Save these poor strangers, whom you have decoyed here. Speak to your workmen as if they were human beings. Speak to them kindly. Don't let the soldiers come in and cut down poor-creatures who are driven mad. I see one there who is. If you have any courage or noble quality in you, go out and speak to them, man to man.' He turned and looked at her while she spoke. A dark cloud came over his face while he listened. He set his teeth as he heard her words. 'I will go. Perhaps I may ask you to accompany me downstairs, and bar the door behind me; my mother and sister will need that protection.' 'Oh! Mr. Thornton! I do not know--I may be wrong--only--' But he was gone; he was downstairs in the hall; he had unbarred the front door; all she could do, was to follow him quickly, and fasten it behind him, and clamber up the stairs again with a sick heart and a dizzy head.

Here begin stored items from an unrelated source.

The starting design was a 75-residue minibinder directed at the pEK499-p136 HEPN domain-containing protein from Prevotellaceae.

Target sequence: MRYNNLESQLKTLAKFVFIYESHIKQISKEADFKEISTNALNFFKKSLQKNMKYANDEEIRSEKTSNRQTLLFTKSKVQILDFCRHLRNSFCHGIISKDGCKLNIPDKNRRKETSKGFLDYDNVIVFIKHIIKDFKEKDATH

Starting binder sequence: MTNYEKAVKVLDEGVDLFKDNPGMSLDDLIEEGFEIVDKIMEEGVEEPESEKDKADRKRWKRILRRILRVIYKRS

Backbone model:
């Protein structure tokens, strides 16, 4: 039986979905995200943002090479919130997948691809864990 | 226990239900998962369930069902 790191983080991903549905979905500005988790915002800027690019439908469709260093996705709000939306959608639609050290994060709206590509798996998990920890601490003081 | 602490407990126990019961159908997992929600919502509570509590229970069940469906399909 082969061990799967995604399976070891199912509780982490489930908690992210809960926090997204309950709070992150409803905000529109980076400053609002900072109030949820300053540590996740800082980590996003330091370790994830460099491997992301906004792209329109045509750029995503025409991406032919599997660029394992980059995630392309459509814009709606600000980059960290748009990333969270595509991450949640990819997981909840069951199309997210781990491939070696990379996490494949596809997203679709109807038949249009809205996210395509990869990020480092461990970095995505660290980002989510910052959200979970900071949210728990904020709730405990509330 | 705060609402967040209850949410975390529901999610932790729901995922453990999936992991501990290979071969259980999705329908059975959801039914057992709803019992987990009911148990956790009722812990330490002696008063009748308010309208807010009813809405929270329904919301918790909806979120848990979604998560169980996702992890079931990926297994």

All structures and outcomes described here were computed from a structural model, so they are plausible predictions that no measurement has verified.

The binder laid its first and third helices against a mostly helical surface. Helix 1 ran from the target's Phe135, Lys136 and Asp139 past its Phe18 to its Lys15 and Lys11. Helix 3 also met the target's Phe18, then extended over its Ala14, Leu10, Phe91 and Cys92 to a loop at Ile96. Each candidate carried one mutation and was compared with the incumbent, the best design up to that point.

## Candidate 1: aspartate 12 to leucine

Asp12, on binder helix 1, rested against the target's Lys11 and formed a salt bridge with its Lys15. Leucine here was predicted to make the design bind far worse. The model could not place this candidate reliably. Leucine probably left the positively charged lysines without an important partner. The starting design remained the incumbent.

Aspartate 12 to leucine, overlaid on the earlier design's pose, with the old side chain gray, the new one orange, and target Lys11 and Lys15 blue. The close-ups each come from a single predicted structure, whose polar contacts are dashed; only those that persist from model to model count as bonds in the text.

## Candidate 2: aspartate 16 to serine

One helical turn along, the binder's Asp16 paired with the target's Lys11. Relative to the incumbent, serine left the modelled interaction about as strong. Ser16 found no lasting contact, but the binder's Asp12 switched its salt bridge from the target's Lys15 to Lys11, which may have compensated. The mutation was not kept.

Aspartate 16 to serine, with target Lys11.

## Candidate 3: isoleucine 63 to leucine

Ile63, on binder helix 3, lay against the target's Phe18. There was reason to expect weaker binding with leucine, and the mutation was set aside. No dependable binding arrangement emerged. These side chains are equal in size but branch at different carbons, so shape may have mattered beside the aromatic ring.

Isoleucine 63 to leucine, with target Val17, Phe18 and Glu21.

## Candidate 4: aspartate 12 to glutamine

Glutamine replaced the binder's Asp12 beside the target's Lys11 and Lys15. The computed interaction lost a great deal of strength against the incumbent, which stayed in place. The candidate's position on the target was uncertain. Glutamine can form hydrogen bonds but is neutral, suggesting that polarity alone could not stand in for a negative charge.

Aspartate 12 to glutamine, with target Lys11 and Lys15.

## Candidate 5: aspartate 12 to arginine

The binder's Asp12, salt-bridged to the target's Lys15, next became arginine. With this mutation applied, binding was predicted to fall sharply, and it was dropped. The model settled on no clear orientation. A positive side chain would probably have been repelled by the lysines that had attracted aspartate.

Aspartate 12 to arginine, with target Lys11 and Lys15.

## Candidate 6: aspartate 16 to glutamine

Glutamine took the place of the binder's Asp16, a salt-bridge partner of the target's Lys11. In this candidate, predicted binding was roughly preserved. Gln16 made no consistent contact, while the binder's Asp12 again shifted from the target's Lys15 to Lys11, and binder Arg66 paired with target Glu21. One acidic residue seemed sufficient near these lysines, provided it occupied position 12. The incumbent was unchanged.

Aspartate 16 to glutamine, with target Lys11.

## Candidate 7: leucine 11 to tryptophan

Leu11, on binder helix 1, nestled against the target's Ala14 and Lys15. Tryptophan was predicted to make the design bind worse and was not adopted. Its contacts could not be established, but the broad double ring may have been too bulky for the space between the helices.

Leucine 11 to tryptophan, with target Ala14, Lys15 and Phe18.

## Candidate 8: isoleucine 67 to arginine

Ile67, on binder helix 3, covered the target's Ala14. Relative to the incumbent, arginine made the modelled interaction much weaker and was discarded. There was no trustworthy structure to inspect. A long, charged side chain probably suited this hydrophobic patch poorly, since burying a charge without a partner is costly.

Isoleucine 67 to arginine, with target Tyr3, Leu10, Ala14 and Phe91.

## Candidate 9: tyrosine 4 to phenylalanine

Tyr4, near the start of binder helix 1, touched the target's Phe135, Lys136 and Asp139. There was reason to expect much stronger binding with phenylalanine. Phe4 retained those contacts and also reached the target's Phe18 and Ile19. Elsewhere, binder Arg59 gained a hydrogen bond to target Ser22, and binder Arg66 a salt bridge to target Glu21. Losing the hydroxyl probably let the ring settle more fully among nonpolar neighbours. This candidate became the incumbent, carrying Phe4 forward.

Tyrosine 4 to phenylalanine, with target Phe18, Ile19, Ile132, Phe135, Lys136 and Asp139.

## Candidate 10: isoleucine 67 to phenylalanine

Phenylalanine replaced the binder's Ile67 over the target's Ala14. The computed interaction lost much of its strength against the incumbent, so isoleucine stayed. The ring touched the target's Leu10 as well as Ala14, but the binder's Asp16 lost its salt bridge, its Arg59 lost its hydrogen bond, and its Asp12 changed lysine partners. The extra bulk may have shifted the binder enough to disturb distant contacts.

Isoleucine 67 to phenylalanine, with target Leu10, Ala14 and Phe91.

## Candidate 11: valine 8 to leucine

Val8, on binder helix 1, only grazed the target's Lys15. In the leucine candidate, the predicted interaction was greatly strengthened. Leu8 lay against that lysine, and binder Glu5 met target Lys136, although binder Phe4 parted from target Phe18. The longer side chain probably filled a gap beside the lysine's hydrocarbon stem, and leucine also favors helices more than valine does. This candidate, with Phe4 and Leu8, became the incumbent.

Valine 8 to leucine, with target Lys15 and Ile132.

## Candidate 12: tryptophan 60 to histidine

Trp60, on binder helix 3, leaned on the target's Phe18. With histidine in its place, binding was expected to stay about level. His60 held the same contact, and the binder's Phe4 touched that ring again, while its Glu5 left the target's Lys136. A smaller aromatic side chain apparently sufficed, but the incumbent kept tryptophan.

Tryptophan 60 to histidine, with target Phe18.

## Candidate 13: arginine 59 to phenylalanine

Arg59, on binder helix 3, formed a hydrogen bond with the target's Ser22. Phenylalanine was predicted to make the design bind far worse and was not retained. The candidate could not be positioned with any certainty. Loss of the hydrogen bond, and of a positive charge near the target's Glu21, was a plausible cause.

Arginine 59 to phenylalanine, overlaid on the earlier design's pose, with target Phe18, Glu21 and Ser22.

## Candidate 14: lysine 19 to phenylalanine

Again she took her place by the farthest window. He was on the steps below;she saw that by the direction of a thousand angry eyes; but she could neither see nor hear any-thing save the savage satisfaction of the rolling angry murmur. She threw the window wide open. Many in the crowd were mere boys;cruel and thoughtless,--cruel because they were thoughtless; some were men, gaunt as wolves, and mad for prey. She knew how it was; they were like Boucher, with starving children at home--relying on ultimate success in their efforts to get higher wages, and enraged beyond measure at discovering that Irishmen were to be brought in to rob their little ones of bread.